いくら水平対向が振動を出さないエンジン形式だと言っても、まぁ同じくらいだろうと考えていたワケ。高い開発コストを投じて自社開発せず、トヨタのディーゼルを横に倒して縦置き搭載すれば十分だったのではないか、という軽い批評も含む。
通好みの味付け、将来性は高い!
しかし! エンジンを掛けるや「あらららら?」。何か違う。普通のディーゼルの場合、顕著な振動こそ感じないものの、全体的に揺れている感じを出す。されど水平対向ディーゼルは見事にバランスして回っている感じ。ちなみにバランスシャフト、付いていないという。
少し驚きつつ高速道路に入る。各ギアを4700回転のレッドゾーン近くまで引っ張って加速していくと、再び「う〜ん!」。この「う〜ん!」は高速巡航に入ると一段と深いモノになる。本当に滑らかなのだ。「必要以上の滑らかさ」と言い換えてよかろう。しかも高回転域で騒音レベルが高くならない。
直列4気筒ディーゼルも、高回転域になると徐々に騒音レベルは高まってしまう。強い爆発力により、クランクシャフトなどエンジン各部が細かく「しなる」からだ。本来なら「完全バランス」と言われる直列6気筒エンジンさえ、クランクシャフトのしなりによって高回転域で微振動を出すほど。
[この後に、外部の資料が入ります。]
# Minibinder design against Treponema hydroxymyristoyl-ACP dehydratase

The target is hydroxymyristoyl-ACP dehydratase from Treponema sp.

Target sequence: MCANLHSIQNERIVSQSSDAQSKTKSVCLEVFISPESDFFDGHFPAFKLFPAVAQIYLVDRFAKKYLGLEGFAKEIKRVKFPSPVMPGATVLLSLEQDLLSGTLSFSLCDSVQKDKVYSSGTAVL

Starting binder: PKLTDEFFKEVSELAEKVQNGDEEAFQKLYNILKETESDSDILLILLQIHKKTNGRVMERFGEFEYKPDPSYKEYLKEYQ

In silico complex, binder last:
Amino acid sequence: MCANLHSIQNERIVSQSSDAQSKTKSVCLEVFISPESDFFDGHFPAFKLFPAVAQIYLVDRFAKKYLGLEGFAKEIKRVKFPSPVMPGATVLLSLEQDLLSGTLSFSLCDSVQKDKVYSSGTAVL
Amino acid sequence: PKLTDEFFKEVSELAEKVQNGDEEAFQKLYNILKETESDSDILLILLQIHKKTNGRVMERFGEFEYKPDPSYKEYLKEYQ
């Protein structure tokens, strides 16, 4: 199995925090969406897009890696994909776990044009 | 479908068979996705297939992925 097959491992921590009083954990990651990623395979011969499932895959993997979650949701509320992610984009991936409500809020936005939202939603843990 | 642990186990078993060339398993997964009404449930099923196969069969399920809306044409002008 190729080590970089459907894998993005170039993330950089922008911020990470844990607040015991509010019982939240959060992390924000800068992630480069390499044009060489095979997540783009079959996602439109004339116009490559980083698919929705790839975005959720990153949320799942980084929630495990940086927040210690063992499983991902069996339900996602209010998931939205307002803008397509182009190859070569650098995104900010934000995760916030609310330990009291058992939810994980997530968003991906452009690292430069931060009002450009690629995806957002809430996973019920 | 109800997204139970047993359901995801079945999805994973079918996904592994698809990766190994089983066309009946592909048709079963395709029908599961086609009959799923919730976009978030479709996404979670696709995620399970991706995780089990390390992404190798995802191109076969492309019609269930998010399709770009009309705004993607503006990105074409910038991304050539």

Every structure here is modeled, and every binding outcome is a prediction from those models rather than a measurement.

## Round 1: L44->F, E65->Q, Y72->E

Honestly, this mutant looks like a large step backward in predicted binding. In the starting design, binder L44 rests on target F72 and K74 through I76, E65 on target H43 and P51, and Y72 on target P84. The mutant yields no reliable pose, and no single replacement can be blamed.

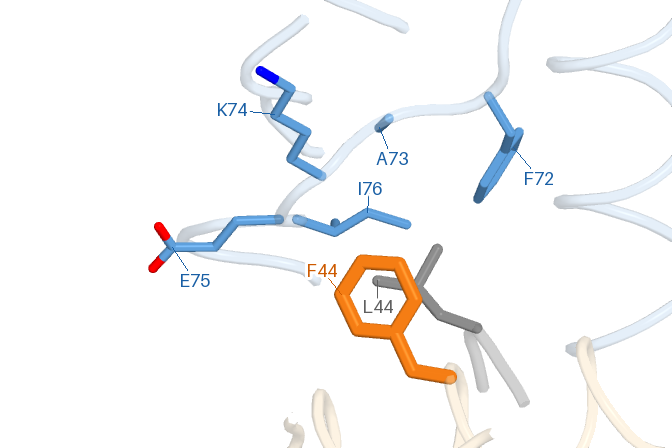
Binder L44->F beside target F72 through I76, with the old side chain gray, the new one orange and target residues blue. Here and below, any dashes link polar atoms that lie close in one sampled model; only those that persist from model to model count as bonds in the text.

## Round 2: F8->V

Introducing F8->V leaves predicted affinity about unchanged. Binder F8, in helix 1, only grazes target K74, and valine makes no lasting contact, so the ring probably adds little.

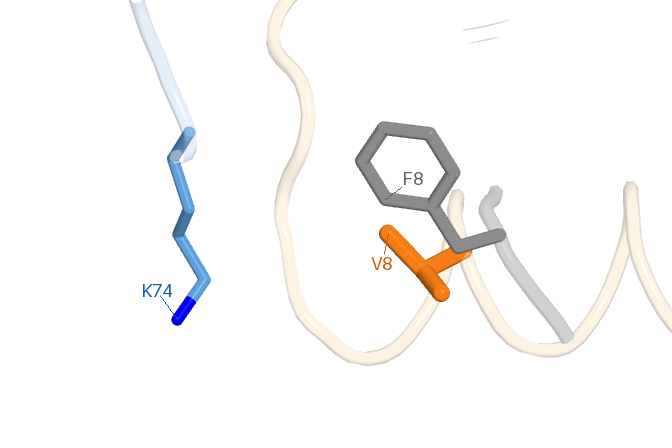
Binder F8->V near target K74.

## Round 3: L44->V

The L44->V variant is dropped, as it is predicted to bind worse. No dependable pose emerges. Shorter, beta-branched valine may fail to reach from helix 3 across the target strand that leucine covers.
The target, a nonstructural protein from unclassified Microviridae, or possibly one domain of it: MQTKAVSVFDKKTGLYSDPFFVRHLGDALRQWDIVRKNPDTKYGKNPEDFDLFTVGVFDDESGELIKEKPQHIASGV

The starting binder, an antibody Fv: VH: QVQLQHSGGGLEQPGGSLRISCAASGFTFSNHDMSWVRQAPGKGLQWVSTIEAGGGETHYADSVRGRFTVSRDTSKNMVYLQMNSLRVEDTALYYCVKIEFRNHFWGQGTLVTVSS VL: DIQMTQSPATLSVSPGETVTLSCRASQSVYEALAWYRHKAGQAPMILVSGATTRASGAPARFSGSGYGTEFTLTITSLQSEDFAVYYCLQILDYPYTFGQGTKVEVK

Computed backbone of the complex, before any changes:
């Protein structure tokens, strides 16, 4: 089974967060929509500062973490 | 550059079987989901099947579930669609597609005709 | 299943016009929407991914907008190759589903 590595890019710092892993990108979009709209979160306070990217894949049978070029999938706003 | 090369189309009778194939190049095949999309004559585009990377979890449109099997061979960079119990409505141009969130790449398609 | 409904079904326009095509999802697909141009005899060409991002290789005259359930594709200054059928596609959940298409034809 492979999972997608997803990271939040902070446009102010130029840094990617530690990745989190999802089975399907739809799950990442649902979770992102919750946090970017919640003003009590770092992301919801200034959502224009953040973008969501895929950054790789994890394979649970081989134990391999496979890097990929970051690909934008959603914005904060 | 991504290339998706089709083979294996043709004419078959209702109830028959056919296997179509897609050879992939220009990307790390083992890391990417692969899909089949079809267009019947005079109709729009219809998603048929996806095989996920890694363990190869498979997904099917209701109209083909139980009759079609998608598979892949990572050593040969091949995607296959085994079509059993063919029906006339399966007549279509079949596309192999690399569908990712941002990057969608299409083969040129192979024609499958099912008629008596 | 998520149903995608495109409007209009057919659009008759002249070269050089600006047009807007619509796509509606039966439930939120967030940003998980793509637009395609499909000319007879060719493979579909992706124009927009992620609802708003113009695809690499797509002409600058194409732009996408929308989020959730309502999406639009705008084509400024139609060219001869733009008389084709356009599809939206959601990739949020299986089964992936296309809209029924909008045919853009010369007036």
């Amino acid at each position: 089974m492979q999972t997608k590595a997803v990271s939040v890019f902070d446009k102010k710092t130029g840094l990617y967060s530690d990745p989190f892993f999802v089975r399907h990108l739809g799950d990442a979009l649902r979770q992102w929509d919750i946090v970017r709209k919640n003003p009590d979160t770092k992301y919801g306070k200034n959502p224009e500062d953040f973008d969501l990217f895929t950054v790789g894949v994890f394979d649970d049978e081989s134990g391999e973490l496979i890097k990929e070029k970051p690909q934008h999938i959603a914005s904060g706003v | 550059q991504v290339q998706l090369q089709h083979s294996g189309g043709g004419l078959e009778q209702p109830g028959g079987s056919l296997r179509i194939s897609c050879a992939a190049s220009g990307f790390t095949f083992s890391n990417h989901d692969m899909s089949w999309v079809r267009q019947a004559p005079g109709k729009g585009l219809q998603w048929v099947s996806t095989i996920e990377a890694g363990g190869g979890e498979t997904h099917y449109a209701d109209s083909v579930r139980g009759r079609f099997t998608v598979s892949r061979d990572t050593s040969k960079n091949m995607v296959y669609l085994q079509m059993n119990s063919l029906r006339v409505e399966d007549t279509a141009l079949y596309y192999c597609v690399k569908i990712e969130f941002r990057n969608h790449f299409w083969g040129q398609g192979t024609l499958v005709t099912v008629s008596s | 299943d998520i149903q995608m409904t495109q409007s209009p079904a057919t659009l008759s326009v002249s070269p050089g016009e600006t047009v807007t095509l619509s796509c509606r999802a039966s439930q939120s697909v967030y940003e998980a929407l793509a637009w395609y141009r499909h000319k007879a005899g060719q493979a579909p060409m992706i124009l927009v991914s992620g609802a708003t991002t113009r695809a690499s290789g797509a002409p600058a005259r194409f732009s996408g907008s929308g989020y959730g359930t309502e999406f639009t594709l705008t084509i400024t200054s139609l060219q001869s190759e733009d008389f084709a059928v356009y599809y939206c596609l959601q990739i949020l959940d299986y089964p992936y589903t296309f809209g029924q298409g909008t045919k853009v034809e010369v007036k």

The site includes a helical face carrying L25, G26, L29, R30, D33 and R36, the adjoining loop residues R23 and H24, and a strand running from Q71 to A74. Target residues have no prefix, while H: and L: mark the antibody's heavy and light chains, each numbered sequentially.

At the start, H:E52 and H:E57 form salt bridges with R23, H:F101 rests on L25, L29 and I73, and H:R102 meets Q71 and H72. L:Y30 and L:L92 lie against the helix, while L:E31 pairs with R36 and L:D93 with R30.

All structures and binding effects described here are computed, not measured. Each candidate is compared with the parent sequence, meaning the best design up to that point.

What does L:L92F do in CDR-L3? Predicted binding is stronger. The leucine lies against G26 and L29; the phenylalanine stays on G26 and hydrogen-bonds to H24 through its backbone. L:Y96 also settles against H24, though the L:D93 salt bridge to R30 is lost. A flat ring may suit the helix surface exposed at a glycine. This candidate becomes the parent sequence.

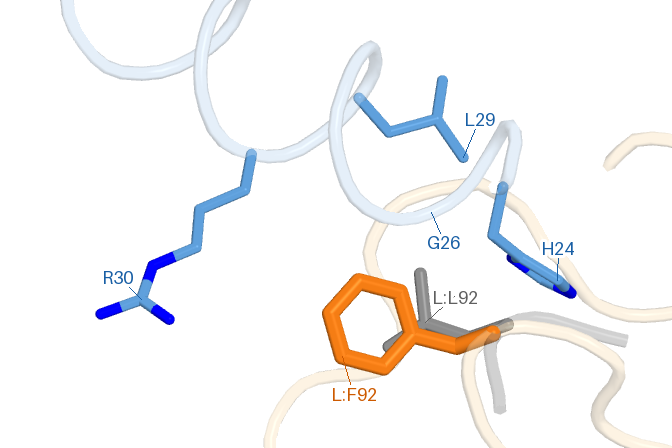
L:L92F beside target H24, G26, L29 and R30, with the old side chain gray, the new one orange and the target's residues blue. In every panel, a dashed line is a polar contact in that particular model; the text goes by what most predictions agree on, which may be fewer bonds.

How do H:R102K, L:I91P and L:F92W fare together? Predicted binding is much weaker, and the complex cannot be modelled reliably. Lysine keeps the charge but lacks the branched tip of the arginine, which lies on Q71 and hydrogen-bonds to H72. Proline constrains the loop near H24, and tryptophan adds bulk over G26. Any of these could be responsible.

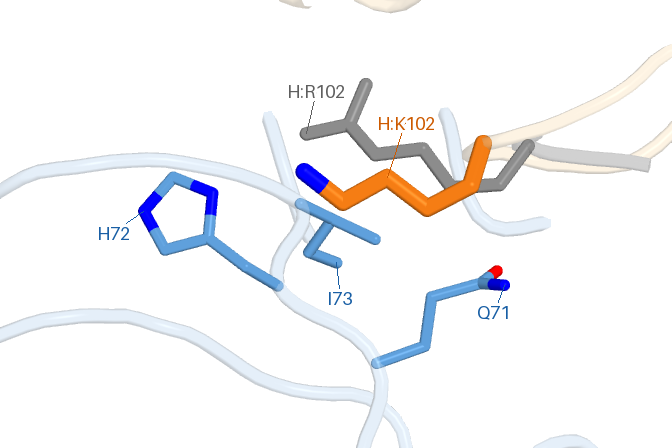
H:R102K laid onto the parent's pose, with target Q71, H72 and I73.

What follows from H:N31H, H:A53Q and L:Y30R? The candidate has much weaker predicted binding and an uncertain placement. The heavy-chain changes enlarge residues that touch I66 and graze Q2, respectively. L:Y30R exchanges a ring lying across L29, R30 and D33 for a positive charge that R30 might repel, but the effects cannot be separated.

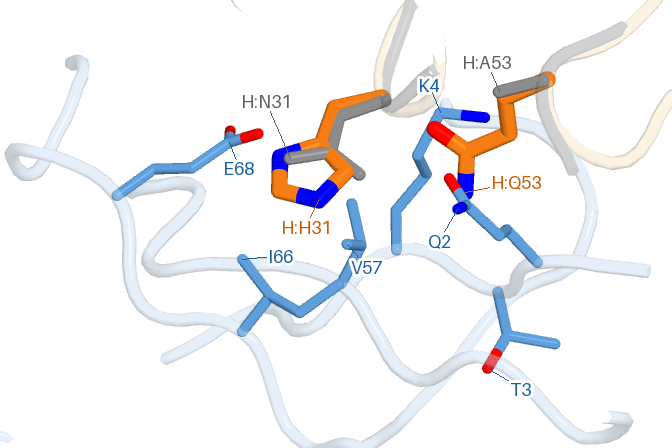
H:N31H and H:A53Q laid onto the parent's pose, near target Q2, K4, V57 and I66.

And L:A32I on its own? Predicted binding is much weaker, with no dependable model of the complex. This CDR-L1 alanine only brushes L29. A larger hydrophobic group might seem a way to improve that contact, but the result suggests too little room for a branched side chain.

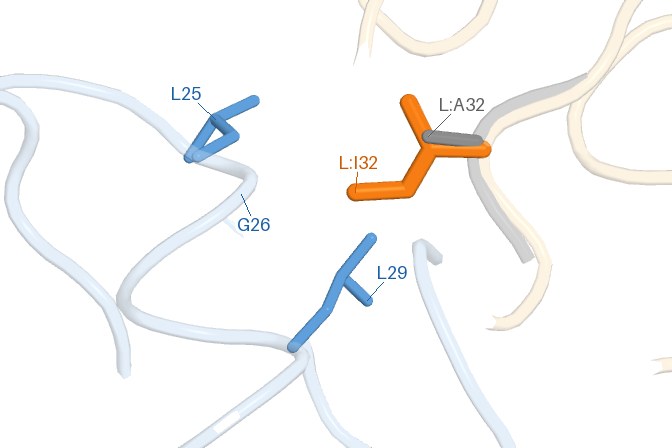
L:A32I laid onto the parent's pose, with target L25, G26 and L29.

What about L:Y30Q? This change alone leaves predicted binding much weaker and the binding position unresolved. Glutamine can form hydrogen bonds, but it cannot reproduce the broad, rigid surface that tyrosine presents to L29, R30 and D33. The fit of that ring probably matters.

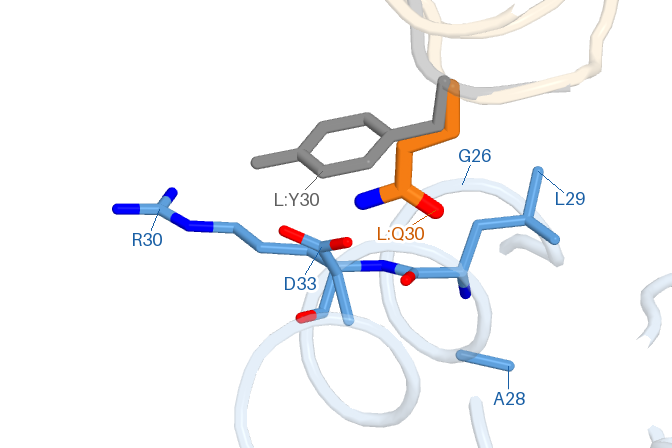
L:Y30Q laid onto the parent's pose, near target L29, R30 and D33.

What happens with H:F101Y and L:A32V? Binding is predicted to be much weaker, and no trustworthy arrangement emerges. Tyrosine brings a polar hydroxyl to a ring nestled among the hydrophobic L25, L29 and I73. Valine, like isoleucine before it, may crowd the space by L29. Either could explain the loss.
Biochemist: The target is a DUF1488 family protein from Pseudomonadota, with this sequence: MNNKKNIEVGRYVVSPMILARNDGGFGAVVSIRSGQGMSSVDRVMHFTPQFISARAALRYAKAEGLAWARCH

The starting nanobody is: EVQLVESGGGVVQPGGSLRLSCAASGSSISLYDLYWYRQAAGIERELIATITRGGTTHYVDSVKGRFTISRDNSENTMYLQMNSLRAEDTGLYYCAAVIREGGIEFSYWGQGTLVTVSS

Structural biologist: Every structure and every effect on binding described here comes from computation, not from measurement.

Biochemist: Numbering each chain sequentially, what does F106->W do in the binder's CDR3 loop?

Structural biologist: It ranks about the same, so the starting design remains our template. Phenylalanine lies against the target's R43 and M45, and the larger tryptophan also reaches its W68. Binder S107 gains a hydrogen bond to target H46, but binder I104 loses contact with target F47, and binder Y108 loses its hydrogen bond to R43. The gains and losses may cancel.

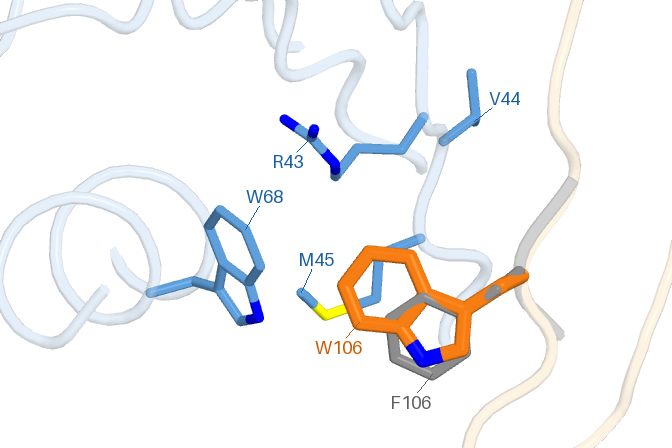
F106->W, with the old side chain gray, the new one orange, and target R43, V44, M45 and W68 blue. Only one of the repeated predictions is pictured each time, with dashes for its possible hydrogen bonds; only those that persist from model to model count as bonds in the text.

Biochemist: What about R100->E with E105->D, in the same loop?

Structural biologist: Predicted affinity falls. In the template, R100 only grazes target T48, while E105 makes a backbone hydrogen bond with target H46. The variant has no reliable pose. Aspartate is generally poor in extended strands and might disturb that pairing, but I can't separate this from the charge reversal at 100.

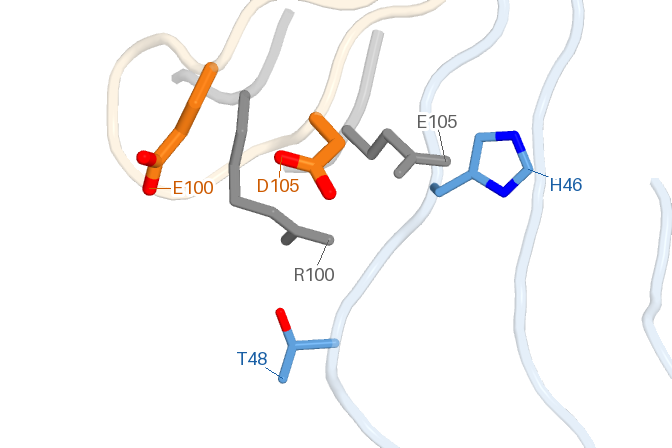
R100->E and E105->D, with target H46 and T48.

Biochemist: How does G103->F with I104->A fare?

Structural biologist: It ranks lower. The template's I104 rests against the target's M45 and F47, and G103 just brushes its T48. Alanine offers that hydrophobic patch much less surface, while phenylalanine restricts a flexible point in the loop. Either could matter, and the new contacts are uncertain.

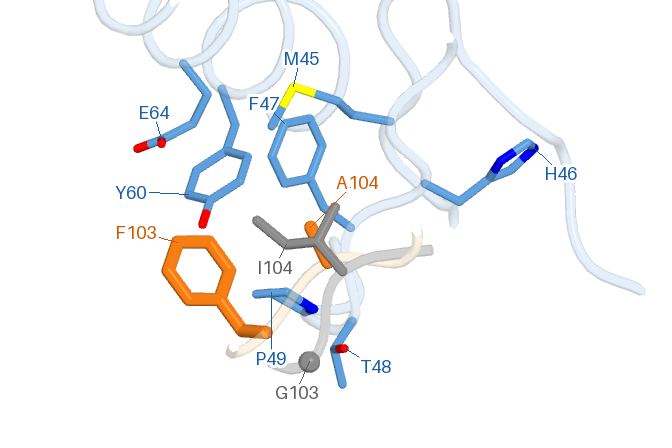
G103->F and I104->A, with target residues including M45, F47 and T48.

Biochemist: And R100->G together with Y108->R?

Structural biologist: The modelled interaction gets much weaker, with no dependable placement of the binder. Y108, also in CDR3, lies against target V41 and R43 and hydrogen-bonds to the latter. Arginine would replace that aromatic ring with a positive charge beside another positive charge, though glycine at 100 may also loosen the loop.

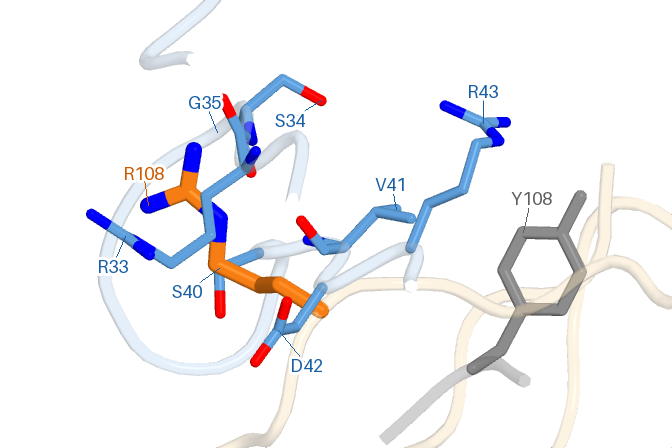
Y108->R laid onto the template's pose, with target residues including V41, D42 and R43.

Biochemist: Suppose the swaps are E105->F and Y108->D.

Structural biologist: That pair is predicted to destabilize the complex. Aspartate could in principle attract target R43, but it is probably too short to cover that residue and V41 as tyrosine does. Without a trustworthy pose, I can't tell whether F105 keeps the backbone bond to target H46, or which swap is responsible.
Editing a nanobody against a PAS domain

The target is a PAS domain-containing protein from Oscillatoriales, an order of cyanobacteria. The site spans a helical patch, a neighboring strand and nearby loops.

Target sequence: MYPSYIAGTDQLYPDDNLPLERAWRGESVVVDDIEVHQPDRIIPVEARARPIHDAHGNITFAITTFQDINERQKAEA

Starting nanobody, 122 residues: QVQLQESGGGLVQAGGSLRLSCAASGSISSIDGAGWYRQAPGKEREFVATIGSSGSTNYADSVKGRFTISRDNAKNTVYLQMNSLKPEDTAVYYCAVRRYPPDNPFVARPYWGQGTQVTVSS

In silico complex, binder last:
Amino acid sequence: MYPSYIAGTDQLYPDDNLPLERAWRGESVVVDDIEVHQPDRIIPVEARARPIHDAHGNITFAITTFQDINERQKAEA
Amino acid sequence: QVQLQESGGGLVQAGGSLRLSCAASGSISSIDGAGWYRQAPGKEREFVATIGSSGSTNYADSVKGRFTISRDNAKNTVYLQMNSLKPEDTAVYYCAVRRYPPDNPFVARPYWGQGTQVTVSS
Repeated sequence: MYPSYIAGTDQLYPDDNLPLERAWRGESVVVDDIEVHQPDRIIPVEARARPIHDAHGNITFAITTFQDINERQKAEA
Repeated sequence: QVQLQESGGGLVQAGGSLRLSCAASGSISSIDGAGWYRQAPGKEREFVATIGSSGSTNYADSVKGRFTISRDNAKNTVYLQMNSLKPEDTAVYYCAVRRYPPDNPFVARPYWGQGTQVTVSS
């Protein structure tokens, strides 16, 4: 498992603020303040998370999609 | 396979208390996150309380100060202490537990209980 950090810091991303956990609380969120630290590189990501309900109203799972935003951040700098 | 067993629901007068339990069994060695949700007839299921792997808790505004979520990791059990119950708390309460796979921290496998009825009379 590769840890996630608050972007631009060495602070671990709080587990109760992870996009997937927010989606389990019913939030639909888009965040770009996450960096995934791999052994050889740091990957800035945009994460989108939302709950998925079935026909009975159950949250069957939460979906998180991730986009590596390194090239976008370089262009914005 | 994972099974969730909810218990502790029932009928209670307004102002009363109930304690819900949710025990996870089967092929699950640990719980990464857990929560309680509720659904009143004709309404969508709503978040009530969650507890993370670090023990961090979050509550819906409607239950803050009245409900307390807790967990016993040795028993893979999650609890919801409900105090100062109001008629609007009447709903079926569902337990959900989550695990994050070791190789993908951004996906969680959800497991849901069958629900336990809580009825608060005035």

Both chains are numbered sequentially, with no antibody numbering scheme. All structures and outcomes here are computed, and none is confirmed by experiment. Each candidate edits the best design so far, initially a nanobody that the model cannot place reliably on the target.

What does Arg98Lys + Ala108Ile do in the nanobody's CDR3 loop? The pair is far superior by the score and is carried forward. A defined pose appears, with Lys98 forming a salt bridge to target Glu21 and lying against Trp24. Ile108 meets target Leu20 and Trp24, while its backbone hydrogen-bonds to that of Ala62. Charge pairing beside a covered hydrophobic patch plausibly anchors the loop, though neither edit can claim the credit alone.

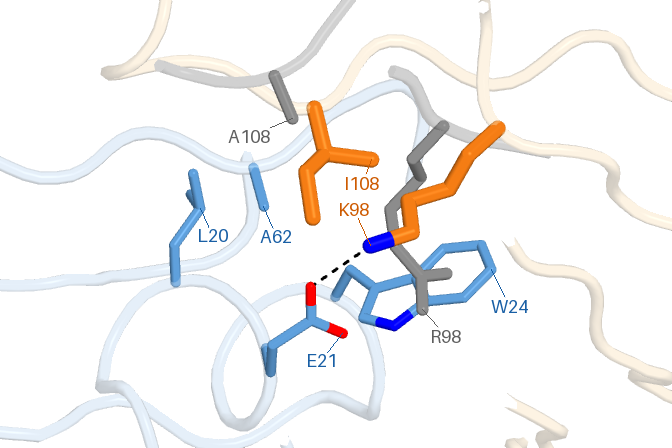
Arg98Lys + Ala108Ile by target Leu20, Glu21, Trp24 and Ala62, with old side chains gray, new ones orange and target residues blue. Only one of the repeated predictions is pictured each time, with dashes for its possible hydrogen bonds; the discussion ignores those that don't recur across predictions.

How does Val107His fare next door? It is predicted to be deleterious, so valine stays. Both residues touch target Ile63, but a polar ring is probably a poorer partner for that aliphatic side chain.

水平対向ディーゼルは極端にクランクシャフトが短いため、クランクシャフト起因の微振動をほとんど出さないそうな。結果的に吟醸酒のように「澄んだ」エンジンフィールになるのだという。普通のディーゼルを「美味しい食事」だとすれば、水平対向ディーゼルは「ウルサイ人がウなる食事」ということになろう。違いの解る人ほど感心するに違いない。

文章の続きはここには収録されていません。